What to do: Only a number is wanted here: the number of lines of the data that include "Throughout".

Extracted records:
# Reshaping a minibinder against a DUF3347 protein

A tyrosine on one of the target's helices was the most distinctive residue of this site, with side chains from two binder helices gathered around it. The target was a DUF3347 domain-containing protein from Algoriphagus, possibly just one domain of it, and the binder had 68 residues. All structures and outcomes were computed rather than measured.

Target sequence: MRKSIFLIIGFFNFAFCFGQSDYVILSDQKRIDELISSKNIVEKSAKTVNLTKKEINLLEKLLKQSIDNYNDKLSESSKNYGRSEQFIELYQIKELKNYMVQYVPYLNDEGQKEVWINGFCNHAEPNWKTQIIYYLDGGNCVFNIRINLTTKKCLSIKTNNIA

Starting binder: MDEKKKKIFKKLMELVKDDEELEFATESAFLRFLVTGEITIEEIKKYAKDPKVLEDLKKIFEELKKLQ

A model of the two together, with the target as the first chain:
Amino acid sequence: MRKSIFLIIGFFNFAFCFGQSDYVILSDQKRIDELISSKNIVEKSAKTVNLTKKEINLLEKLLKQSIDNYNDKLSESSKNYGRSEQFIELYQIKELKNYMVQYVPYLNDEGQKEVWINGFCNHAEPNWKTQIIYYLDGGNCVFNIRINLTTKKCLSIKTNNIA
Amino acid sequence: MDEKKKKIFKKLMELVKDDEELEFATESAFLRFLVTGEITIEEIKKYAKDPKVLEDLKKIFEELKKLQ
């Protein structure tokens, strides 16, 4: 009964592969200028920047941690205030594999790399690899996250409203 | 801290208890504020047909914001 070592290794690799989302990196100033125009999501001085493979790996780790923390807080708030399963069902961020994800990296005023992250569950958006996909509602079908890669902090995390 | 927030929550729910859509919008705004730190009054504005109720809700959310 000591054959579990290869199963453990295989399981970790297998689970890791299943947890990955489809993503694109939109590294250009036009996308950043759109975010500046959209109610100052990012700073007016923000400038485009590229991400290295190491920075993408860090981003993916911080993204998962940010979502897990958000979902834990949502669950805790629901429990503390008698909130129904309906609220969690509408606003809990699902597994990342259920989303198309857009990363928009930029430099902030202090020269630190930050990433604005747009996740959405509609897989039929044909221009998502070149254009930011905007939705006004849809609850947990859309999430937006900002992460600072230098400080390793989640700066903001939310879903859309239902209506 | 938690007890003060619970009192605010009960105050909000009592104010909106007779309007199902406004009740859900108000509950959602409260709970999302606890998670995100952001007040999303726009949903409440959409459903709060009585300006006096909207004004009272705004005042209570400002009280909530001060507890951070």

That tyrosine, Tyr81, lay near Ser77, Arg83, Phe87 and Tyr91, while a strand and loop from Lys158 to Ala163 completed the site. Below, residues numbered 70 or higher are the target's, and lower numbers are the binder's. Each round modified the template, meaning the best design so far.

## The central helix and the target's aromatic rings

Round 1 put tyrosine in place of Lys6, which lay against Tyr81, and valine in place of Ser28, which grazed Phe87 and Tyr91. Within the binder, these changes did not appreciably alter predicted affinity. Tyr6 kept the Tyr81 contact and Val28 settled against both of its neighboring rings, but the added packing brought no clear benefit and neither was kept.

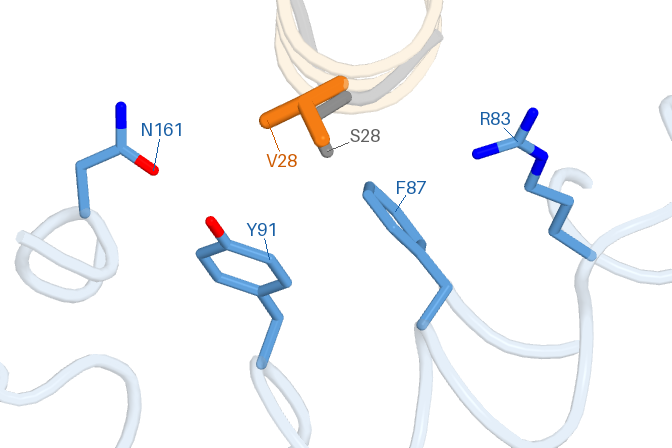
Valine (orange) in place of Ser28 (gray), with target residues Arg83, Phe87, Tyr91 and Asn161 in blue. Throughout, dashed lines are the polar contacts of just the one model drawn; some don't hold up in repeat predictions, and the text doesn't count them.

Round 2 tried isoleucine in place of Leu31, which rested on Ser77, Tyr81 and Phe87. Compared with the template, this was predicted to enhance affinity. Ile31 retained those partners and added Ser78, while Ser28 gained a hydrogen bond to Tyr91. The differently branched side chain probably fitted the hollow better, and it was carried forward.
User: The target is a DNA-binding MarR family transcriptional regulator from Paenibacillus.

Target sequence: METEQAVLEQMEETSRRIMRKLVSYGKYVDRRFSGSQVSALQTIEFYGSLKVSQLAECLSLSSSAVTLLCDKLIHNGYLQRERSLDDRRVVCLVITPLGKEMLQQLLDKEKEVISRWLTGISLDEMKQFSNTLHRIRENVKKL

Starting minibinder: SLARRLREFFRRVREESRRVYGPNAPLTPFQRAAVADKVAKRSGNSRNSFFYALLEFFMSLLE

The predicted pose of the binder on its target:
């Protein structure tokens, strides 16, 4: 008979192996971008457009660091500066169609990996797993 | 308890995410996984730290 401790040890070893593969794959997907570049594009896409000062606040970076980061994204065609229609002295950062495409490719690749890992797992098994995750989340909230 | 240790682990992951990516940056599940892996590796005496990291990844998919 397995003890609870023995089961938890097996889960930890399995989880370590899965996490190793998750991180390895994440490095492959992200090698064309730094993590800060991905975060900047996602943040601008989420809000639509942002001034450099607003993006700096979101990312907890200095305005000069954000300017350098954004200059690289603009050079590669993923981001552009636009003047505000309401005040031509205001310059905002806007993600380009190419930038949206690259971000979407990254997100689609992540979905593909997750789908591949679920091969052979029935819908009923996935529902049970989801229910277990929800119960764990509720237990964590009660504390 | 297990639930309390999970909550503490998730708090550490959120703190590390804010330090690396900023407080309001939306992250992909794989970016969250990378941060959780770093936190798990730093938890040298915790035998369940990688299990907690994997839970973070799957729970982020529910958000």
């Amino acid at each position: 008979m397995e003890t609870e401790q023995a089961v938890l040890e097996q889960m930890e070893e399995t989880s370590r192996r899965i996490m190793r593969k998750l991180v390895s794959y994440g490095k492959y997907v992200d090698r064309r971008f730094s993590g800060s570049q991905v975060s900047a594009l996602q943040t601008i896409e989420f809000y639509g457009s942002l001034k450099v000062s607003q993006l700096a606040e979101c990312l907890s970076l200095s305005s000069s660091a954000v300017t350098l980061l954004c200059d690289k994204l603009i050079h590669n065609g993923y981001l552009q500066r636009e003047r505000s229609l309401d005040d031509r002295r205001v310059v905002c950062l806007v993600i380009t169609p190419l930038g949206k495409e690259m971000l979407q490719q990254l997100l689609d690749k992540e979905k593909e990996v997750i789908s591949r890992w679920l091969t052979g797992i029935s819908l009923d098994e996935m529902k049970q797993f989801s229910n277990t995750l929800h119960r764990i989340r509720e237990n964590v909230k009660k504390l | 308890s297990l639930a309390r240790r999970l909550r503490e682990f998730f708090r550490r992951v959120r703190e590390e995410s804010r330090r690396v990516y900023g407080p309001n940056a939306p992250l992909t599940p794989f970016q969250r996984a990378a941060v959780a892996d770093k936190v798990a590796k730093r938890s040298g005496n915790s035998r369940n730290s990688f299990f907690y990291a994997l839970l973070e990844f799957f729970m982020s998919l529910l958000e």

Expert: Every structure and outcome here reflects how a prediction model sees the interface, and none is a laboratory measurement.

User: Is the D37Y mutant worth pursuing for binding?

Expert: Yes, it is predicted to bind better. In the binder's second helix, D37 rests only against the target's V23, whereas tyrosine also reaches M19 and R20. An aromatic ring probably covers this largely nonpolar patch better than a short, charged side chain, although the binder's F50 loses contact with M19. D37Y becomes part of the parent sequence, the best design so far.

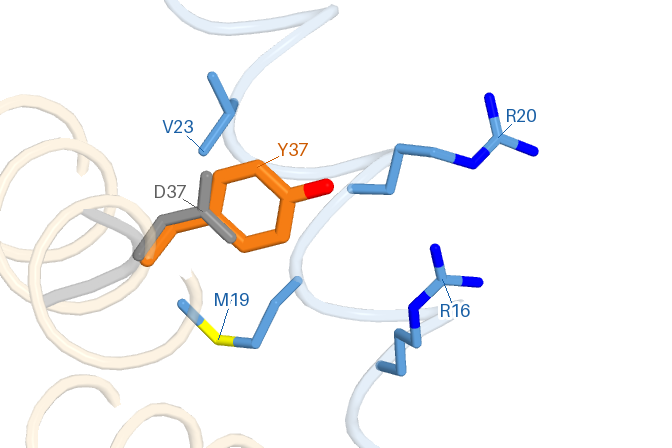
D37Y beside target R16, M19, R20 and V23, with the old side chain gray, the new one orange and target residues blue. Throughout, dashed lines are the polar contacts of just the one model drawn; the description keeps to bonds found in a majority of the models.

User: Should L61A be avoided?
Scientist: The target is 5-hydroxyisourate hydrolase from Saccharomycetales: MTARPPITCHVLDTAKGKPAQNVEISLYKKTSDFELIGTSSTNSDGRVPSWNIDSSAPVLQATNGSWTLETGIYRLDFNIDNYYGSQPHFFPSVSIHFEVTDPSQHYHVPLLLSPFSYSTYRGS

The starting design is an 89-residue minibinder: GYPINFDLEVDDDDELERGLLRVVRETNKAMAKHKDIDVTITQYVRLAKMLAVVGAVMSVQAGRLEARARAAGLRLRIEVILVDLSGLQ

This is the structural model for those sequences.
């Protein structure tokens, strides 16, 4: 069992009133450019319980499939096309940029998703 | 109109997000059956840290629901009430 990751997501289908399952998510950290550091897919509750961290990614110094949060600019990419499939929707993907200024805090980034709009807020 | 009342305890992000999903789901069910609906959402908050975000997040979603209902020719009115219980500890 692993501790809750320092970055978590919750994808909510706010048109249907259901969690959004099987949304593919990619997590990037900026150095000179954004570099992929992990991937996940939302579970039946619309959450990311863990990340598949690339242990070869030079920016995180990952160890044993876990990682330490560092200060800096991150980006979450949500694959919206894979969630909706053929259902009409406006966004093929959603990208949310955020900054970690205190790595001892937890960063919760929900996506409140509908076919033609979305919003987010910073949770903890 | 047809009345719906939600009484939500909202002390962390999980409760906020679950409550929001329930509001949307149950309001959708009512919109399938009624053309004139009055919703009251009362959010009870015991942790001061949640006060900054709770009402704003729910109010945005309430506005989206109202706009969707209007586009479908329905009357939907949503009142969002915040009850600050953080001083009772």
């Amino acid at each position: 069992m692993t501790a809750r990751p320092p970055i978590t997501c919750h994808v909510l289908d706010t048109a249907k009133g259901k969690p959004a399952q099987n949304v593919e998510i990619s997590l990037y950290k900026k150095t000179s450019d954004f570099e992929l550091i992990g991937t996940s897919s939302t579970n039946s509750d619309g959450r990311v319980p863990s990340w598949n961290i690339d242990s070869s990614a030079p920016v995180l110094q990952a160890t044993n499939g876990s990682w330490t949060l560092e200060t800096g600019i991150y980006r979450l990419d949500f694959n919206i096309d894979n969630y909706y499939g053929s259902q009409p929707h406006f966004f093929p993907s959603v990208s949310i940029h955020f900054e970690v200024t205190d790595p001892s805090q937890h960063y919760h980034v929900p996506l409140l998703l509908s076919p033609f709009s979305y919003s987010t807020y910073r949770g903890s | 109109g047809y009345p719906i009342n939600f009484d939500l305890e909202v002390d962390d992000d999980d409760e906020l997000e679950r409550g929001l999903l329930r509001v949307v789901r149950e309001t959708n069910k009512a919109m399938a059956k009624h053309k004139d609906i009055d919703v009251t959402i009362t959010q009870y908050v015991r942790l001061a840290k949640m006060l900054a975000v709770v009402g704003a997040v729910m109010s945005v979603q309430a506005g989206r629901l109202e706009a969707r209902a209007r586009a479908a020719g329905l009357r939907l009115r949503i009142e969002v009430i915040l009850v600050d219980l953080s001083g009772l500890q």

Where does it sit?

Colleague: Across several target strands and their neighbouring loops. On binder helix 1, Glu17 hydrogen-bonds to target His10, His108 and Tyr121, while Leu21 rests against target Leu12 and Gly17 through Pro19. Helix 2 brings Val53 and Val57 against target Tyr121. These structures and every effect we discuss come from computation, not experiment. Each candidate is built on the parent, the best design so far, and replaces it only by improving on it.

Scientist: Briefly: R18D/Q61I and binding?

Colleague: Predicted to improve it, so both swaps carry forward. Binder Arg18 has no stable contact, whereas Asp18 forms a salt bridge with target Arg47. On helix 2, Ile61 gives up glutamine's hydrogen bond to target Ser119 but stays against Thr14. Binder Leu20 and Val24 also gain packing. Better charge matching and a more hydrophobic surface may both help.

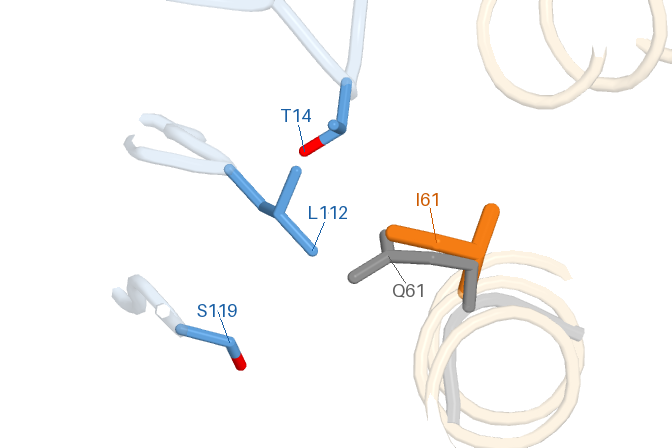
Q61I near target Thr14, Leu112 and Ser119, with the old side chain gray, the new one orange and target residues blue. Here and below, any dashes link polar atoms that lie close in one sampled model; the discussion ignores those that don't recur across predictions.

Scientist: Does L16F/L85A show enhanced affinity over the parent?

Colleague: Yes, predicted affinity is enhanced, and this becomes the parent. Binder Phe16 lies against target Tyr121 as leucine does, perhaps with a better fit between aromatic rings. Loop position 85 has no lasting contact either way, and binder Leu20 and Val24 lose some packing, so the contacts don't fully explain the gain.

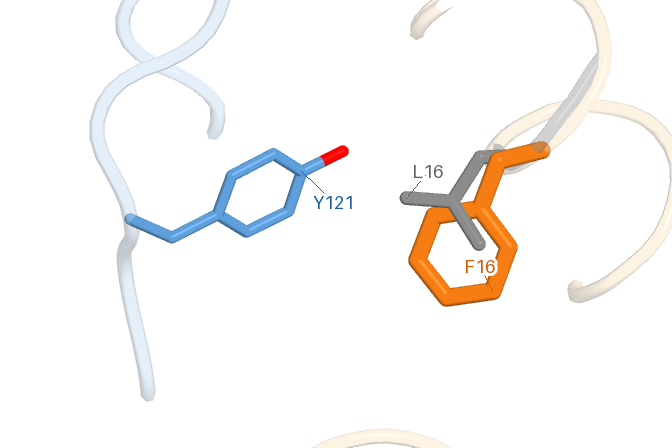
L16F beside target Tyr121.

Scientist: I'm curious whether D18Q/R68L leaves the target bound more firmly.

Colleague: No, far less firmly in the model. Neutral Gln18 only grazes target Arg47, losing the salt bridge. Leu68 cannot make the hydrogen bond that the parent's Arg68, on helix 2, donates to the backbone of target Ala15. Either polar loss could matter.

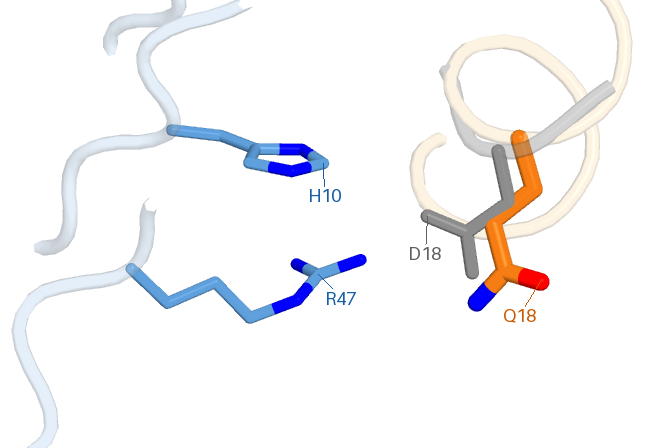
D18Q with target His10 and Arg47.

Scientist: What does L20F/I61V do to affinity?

Response: 2